Die entscheidende Botschaft des Lancet-Reports ist laut Steffi Riedel-Heller: „Demenzprävention ist möglich!“ Für Menschen im mittleren Alter gilt laut Kathrin Finke: „Bei Hörproblemen schnell reagieren. In dem Alter kann man sich noch gut an ein Hörgerät gewöhnen.“ Wer weniger mitbekommt, zieht sich meist zurück – und Einsamkeit kann zu weniger Stimulation des Gehirns führen. Ganz entscheidend sei es daher, sozial aktiv zu sein. „Auch im hohen Alter kann man Kontakte auffrischen oder neue knüpfen, etwa in Seniorensportgruppen“, so Finke. Überhaupt sei Prävention durch gesunden Lebensstil wichtig.

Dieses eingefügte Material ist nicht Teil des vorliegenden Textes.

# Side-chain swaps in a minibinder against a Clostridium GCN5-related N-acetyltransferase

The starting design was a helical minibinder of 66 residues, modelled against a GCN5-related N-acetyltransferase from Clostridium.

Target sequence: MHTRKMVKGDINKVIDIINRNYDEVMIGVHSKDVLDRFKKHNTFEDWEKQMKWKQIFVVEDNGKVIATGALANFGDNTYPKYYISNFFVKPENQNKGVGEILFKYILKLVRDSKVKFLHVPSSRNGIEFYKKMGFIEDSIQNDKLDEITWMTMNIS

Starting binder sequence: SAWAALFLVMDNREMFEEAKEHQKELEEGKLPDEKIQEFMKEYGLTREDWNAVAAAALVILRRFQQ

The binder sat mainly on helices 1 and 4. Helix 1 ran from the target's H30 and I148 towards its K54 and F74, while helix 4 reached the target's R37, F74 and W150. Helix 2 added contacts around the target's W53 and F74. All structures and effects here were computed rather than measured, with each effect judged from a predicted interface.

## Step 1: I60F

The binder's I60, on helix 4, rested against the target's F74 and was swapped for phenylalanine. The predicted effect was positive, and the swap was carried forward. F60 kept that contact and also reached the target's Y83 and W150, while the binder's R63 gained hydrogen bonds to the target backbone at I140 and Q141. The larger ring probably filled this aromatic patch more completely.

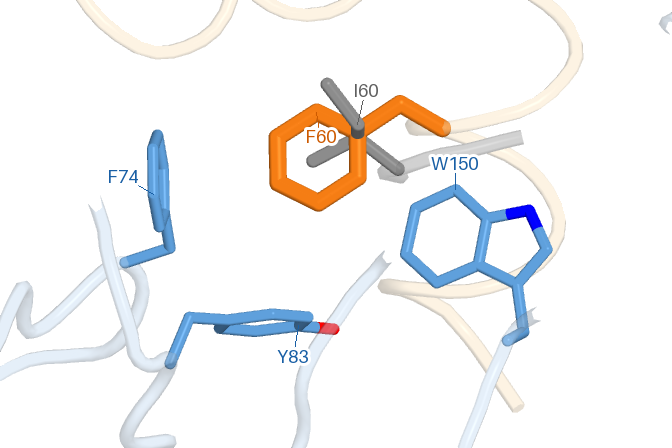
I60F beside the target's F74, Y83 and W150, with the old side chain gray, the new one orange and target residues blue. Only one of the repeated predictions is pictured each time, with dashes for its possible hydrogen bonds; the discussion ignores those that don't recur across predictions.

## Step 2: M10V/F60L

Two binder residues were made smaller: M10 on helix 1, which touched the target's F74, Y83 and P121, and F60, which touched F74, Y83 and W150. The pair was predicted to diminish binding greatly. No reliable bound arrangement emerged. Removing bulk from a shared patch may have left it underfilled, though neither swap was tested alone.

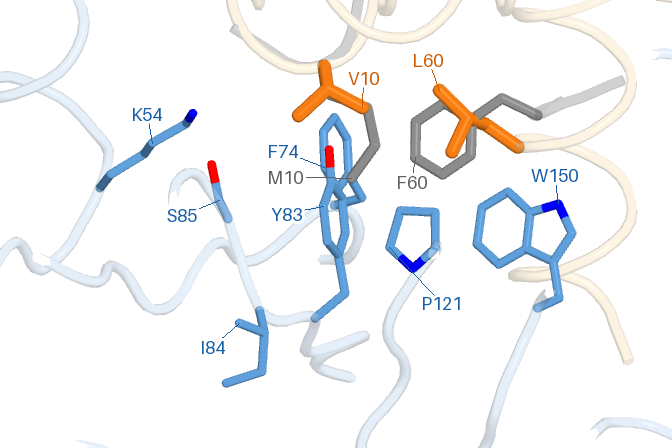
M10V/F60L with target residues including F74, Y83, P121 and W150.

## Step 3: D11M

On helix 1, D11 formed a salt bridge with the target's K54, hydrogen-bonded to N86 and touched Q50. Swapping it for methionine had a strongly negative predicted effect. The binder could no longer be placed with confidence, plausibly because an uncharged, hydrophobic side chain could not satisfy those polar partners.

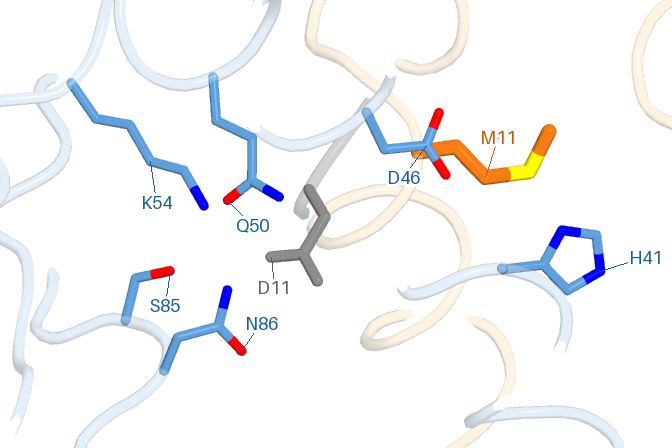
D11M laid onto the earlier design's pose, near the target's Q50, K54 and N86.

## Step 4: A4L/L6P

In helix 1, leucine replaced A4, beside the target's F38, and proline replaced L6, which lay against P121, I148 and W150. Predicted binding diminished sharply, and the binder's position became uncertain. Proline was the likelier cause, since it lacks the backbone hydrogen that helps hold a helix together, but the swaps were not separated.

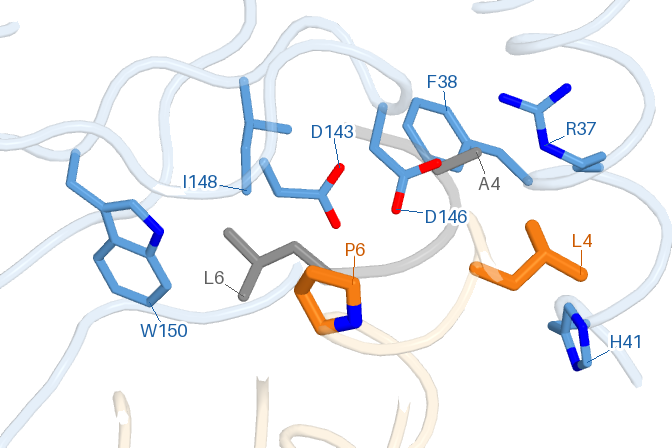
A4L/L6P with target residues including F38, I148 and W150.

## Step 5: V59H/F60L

Doch Vorbeugung ist nach Ansicht vieler Experten keine reine Privataufgabe. Bei Faktoren wie Luftverschmutzung oder Zugang zu Bildung sei die Politik gefragt. Klar sei zudem: „Präventionsprogramme, die jetzt schon im Hinblick auf kardiovaskuläre Erkrankungen bestehen, kann man auch in Hinblick auf Demenz stärken“, betont Stefan Teipel. „Was gut ist für die Herzgesundheit, ist auch für die Hirngesundheit gut.“
Keine EU-Zulassung für Lecanemab
Demenzforscher relativieren aber nicht nur den Lancet-Bericht. Sie üben auch Kritik daran, dass die Europäische Arzneimittelagentur (EMA) vor wenigen Tagen die Zulassung von Lecanemab abgelehnt hat – wegen zu starker Nebenwirkungen. „Das ist eine Enttäuschung“, so Finke. „In der Forschung wurde jahrzehntelang auf ein derartiges Mittel gehofft und hingearbeitet.“ Eine Heilung sei zwar auch mit Lecanemab in weiter Ferne. Trotz Nebenwirkungen könne es aber bei noch relativ leichten Beeinträchtigungen den Verlauf verzögern. „Ich bin mir sicher, dass nun reiche Menschen mit Alzheimer im Frühstadium zur Behandlung in die USA oder in andere Länder reisen“, fügt der Neurowissenschaftler John Hardy vom UK Dementia Research Institute hinzu.